* [WORK INSTRUCTION] Look through the records that follow. Copy every line containing the word "acyl".

(Data entries)

--------------------

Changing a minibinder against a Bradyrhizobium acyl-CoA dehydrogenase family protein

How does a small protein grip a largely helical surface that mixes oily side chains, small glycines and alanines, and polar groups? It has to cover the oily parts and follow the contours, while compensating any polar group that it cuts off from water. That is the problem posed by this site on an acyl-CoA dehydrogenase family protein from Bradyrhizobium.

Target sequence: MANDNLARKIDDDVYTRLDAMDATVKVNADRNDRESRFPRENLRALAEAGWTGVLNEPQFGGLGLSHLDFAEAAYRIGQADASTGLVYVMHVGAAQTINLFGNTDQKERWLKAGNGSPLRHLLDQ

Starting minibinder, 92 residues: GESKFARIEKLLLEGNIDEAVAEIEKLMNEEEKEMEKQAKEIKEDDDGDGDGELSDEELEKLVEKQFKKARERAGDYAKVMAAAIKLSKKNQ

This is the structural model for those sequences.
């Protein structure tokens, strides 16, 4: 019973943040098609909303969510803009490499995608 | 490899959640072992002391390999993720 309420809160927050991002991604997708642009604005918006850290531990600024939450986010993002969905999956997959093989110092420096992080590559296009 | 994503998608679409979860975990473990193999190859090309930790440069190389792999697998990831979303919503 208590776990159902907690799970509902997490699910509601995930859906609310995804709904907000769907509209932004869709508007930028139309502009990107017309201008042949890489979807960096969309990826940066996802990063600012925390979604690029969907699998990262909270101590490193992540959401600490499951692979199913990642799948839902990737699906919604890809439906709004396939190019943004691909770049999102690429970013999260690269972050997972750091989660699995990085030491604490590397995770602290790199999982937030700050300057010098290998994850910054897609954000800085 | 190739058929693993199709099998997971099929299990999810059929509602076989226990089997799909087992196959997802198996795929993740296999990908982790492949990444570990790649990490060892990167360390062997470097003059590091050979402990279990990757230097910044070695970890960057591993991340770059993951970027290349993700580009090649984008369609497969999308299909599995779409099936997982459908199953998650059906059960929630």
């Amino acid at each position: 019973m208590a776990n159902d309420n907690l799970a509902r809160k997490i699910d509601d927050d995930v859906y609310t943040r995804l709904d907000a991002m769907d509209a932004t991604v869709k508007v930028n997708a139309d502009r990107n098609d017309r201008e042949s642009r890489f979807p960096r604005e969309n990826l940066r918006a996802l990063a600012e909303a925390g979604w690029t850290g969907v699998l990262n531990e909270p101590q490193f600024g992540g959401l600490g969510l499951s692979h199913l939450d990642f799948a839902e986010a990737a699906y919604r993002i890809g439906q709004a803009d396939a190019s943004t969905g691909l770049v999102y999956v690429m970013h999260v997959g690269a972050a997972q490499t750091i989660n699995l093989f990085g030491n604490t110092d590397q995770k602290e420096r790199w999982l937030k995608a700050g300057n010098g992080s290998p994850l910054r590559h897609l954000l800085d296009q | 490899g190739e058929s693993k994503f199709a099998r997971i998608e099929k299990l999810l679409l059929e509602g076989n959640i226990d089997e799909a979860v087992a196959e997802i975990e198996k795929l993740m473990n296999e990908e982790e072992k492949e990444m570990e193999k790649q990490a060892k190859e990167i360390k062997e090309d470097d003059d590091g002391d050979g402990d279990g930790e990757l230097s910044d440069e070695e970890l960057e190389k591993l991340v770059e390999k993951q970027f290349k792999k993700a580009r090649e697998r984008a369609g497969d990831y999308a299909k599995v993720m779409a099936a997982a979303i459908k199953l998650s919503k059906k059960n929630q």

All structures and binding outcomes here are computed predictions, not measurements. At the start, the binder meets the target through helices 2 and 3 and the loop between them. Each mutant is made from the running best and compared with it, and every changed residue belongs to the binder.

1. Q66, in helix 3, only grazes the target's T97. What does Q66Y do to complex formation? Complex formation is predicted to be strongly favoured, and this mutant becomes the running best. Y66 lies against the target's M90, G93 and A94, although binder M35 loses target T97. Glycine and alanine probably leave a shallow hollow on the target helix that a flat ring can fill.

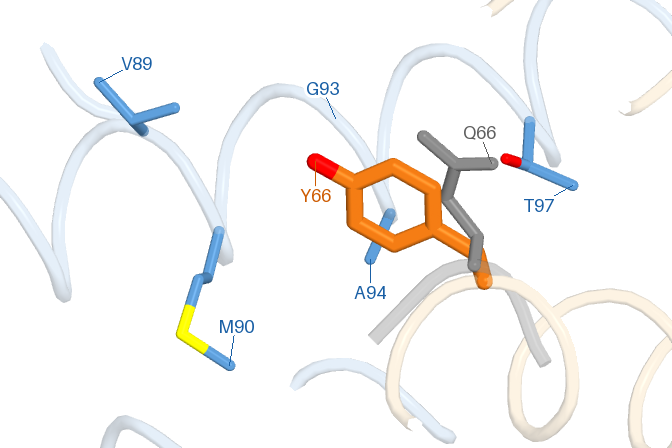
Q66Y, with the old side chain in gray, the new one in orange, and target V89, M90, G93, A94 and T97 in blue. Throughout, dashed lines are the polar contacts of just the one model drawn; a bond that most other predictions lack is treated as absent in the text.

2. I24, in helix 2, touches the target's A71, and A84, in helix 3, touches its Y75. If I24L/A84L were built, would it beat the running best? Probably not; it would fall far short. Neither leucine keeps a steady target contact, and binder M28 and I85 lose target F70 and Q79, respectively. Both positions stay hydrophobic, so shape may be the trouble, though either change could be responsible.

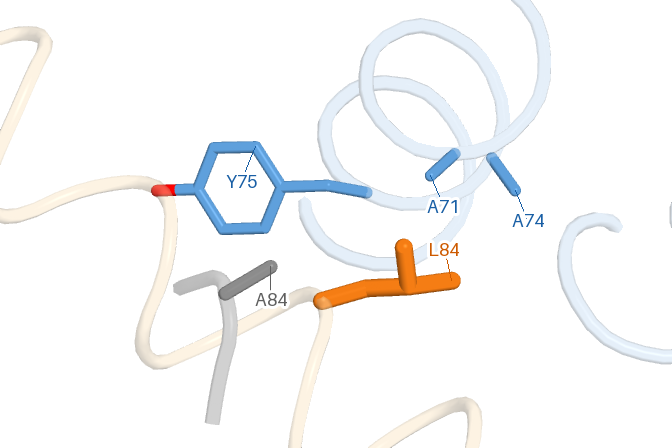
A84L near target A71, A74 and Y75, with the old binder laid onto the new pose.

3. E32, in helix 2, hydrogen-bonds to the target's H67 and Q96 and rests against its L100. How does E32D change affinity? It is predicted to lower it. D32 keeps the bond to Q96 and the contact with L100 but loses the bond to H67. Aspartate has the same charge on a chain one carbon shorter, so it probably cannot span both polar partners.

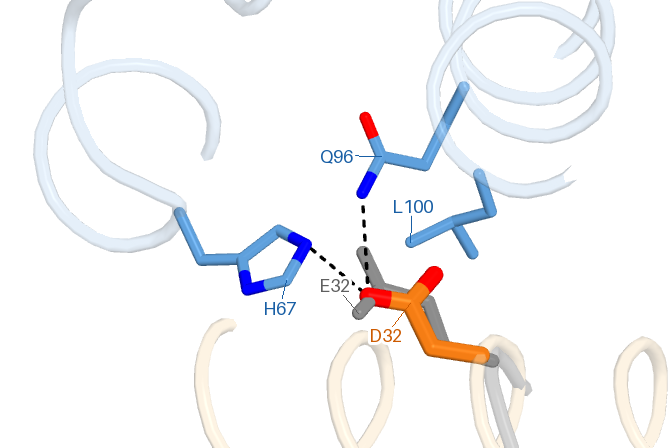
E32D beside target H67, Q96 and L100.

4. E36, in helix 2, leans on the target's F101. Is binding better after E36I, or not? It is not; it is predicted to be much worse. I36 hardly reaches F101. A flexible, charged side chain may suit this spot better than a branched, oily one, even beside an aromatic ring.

--------------------

* [WRITTEN REPLY]
Changing a minibinder against a Bradyrhizobium acyl-CoA dehydrogenase family protein
How does a small protein grip a largely helical surface that mixes oily side chains, small glycines and alanines, and polar groups? It has to cover the oily parts and follow the contours, while compensating any polar group that it cuts off from water. That is the problem posed by this site on an acyl-CoA dehydrogenase family protein from Bradyrhizobium.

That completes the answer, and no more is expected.